Collected data:
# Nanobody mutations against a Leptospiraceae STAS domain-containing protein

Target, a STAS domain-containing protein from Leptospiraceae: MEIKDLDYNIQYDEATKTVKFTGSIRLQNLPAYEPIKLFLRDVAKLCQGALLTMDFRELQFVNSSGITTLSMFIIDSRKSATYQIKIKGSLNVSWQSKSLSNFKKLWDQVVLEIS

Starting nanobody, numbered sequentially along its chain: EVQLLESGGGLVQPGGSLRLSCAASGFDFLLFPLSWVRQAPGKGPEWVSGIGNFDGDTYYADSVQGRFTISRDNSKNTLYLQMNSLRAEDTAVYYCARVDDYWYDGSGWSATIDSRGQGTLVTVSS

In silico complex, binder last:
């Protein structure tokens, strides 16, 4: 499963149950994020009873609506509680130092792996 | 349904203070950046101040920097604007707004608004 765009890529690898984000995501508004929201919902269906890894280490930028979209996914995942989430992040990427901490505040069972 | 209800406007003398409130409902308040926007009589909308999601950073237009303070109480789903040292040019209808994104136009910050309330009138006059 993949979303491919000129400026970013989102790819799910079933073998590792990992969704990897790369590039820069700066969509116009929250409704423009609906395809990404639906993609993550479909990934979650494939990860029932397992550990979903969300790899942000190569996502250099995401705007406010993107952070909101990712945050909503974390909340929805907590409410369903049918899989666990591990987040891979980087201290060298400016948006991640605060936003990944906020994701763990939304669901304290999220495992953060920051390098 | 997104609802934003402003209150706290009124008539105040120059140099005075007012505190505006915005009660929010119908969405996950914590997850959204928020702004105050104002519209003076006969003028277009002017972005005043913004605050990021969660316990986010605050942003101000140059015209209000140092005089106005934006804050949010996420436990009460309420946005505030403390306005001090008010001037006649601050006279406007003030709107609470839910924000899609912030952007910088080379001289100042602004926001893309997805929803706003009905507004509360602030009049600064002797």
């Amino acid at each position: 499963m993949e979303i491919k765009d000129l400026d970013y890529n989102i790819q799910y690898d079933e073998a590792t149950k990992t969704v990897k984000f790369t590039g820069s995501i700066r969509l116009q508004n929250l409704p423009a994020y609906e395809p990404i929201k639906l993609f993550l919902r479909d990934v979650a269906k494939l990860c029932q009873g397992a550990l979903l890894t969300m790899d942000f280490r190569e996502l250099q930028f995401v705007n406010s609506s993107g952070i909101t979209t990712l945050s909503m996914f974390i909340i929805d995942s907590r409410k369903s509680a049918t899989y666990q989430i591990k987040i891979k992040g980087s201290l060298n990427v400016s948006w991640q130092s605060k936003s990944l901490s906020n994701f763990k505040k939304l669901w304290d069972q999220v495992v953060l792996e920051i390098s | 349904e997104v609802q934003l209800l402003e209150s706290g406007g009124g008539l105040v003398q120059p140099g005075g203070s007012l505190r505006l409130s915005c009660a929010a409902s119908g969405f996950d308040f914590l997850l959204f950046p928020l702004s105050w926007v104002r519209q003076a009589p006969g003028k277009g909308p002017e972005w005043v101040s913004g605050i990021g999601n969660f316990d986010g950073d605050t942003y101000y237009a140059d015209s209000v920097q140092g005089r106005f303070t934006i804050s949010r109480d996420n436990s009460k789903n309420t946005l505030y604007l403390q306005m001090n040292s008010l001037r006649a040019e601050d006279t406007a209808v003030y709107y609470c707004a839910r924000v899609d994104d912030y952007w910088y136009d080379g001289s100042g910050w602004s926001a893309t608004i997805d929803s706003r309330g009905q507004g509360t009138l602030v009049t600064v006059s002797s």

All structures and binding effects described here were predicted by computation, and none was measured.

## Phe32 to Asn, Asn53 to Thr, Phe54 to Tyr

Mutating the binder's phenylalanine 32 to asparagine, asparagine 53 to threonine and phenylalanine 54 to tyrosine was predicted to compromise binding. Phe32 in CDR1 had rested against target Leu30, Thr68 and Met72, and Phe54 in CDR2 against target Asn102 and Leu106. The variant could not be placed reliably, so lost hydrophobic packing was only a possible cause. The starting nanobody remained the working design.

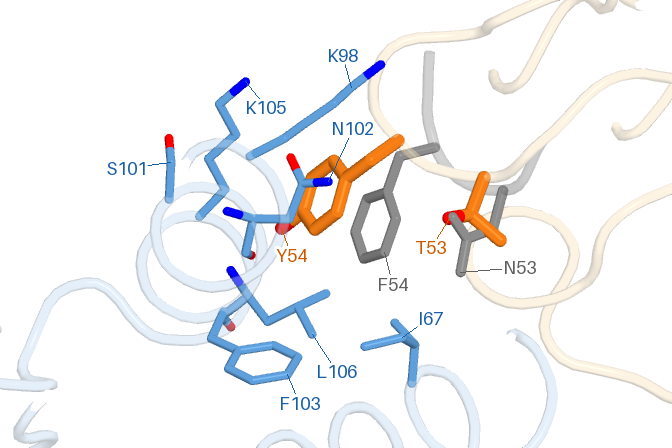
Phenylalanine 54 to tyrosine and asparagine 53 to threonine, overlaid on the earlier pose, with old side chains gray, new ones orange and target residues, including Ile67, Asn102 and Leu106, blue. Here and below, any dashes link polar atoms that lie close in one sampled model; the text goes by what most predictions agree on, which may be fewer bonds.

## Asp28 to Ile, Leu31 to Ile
---
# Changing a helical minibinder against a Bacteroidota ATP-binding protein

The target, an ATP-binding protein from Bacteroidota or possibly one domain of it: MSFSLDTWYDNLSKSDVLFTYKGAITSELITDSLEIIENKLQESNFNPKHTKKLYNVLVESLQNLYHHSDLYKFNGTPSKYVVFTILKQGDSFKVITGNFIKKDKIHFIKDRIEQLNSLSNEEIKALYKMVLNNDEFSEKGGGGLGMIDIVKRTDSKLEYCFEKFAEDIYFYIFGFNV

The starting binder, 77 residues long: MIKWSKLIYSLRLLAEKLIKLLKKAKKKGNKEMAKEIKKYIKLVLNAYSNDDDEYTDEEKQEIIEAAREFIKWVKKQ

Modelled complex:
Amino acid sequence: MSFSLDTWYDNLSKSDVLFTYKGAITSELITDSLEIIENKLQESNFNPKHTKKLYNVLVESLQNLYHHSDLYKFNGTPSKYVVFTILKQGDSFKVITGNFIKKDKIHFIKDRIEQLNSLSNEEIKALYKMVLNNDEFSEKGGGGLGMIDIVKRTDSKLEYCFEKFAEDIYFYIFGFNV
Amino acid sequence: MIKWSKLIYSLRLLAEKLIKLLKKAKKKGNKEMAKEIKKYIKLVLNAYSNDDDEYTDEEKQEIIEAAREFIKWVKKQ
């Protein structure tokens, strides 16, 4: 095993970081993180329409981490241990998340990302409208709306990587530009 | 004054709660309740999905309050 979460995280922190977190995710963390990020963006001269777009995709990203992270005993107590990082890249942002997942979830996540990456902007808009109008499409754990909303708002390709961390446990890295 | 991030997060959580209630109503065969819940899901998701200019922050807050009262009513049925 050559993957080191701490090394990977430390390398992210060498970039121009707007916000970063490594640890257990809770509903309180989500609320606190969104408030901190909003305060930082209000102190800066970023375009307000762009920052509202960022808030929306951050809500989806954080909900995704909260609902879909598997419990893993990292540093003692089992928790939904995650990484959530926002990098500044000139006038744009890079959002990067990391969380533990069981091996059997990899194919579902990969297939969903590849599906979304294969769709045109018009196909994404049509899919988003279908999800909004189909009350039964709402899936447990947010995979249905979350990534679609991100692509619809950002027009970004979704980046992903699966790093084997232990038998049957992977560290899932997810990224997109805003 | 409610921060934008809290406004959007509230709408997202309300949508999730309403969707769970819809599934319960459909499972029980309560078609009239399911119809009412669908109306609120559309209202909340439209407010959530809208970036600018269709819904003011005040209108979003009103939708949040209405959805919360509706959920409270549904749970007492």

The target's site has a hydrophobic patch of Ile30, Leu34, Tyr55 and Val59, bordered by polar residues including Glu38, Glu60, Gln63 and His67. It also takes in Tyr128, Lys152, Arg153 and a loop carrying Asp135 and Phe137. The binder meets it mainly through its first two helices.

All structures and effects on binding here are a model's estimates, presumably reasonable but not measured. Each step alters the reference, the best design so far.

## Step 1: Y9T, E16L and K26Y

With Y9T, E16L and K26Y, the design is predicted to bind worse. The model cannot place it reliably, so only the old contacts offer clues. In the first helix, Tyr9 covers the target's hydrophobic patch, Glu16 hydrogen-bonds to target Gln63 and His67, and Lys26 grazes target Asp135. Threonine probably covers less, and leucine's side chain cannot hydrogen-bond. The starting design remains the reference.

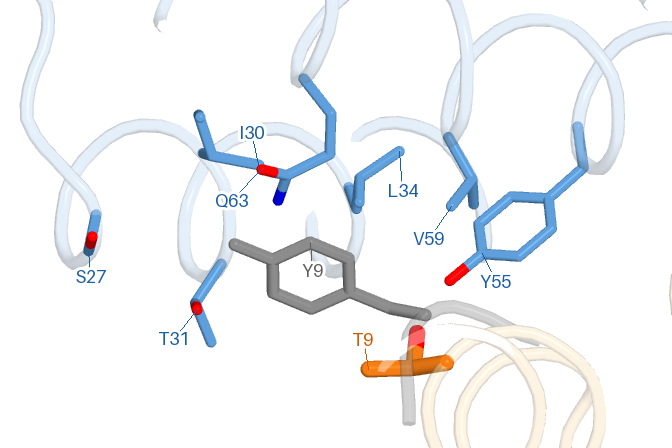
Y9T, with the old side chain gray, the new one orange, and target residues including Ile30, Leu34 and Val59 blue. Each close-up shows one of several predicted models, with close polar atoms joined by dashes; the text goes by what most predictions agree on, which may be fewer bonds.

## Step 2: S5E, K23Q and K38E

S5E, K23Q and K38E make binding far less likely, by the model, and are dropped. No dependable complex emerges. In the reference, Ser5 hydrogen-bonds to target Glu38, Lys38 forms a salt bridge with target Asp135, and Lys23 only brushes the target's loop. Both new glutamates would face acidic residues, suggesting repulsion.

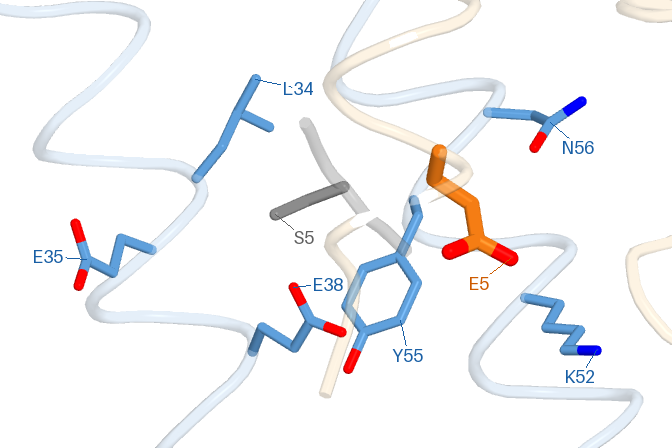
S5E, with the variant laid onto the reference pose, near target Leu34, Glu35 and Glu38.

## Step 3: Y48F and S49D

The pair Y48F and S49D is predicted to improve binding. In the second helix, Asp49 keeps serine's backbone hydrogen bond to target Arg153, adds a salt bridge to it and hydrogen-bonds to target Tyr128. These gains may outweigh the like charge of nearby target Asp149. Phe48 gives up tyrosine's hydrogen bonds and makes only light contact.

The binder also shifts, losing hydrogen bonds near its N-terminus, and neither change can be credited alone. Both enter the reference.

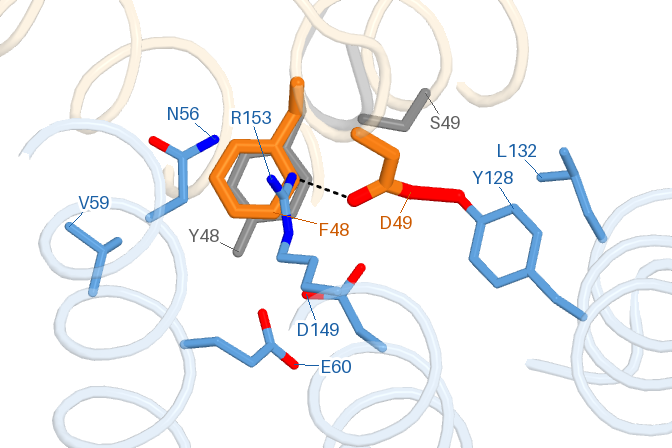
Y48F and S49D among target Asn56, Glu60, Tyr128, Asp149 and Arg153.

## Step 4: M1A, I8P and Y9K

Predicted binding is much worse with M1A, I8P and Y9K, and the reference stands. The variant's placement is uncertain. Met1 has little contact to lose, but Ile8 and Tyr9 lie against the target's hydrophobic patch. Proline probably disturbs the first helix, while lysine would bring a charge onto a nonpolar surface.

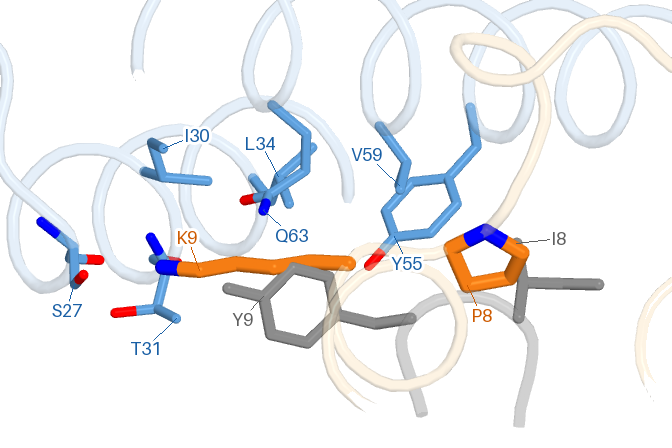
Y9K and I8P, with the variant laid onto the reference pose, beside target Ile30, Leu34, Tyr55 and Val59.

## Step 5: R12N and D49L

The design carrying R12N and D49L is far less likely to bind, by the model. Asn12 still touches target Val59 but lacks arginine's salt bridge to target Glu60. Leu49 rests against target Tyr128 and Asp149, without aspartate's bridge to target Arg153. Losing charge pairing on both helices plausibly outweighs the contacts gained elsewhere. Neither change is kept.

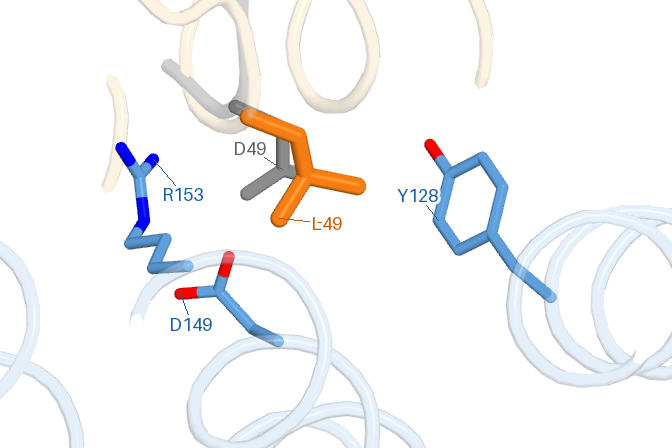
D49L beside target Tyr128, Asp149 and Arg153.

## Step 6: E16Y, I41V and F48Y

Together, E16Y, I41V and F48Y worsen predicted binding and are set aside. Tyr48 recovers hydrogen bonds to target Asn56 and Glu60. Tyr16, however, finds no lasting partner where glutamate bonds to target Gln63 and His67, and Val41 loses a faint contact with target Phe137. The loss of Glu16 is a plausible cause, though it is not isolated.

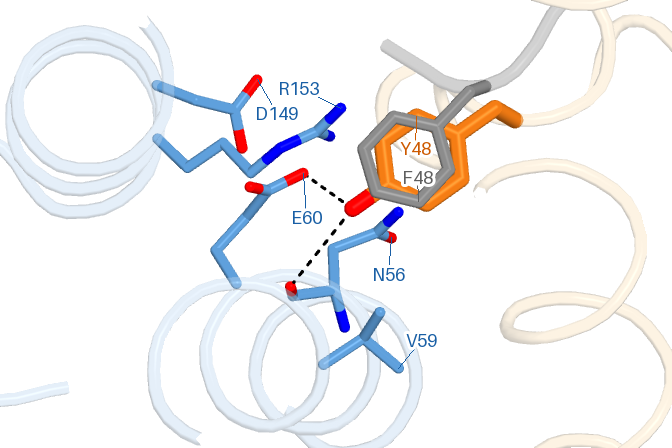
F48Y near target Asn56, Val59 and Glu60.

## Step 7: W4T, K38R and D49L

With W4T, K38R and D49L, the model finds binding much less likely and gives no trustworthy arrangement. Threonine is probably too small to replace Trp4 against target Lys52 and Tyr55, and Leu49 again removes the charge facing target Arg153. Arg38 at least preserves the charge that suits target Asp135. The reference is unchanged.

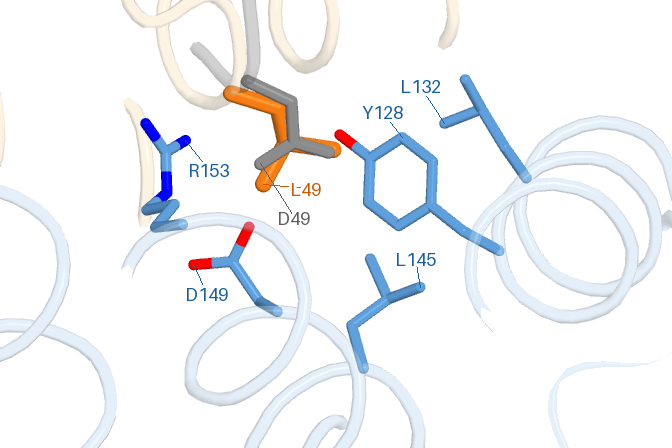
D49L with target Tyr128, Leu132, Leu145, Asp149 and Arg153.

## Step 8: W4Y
--
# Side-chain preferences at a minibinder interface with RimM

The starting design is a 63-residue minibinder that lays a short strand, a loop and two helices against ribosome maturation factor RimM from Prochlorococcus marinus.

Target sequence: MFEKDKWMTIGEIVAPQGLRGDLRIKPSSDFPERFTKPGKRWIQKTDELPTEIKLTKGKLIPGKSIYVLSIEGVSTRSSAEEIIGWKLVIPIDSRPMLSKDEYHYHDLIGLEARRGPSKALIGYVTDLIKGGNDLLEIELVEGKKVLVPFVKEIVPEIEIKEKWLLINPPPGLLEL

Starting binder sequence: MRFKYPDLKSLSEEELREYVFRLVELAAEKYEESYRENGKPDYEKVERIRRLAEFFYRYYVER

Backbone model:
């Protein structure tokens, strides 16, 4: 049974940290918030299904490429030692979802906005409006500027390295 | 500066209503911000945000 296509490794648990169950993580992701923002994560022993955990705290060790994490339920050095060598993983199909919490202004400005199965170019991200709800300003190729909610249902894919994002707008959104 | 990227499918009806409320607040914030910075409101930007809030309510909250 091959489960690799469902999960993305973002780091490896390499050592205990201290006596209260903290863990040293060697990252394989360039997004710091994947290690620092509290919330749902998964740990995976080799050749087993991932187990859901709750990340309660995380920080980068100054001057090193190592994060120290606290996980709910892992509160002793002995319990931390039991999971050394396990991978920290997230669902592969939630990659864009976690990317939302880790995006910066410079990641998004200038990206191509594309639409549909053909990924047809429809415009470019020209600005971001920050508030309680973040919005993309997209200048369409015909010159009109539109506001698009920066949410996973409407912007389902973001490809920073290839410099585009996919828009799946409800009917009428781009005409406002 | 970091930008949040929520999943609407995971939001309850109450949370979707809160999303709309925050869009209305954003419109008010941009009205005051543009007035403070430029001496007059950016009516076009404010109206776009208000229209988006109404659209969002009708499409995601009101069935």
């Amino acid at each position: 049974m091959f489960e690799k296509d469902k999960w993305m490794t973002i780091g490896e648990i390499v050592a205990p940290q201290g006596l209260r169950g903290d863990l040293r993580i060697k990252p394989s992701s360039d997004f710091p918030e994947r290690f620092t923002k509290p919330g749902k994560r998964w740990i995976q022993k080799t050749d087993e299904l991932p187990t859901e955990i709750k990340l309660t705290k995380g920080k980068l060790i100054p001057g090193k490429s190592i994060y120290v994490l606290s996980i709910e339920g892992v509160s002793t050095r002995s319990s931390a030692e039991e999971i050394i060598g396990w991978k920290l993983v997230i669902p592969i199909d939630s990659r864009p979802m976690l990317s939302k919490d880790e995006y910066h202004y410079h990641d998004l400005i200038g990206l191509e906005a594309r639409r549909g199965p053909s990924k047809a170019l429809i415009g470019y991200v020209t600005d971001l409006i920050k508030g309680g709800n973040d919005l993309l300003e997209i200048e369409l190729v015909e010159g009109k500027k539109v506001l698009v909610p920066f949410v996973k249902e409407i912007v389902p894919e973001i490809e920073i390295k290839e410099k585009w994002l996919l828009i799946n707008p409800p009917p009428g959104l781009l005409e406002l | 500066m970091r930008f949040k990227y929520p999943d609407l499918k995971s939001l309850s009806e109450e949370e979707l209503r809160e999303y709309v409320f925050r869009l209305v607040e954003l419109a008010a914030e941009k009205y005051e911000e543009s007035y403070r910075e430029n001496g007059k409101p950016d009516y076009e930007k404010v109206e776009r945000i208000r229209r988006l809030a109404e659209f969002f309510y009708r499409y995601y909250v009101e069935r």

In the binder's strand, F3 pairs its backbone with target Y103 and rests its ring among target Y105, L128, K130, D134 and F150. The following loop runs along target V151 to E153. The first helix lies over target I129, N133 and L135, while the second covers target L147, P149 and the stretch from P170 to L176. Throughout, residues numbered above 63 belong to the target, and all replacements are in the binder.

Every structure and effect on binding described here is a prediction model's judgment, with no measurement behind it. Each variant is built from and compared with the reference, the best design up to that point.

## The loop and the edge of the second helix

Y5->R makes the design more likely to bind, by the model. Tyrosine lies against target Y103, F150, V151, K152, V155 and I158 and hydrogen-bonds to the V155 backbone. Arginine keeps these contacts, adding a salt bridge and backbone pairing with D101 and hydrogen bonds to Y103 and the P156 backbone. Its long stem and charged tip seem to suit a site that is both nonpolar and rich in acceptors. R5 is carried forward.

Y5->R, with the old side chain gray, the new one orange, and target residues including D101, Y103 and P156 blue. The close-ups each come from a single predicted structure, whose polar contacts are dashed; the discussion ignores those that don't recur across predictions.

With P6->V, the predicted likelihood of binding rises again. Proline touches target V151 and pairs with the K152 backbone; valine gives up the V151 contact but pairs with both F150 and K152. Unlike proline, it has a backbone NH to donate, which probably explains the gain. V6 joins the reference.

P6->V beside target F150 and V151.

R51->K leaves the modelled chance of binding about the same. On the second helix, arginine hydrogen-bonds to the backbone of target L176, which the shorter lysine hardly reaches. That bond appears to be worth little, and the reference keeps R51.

## Try it
Of the lines above, copy only those from the one holding "## Step 7: W4T, K38R and D49L" to the one holding "## Step 8: W4Y", both included, and exclude every image.

## Exercise response
## Step 7: W4T, K38R and D49L

With W4T, K38R and D49L, the model finds binding much less likely and gives no trustworthy arrangement. Threonine is probably too small to replace Trp4 against target Lys52 and Tyr55, and Leu49 again removes the charge facing target Arg153. Arg38 at least preserves the charge that suits target Asp135. The reference is unchanged.

D49L with target Tyr128, Leu132, Leu145, Asp149 and Arg153.

## Step 8: W4Y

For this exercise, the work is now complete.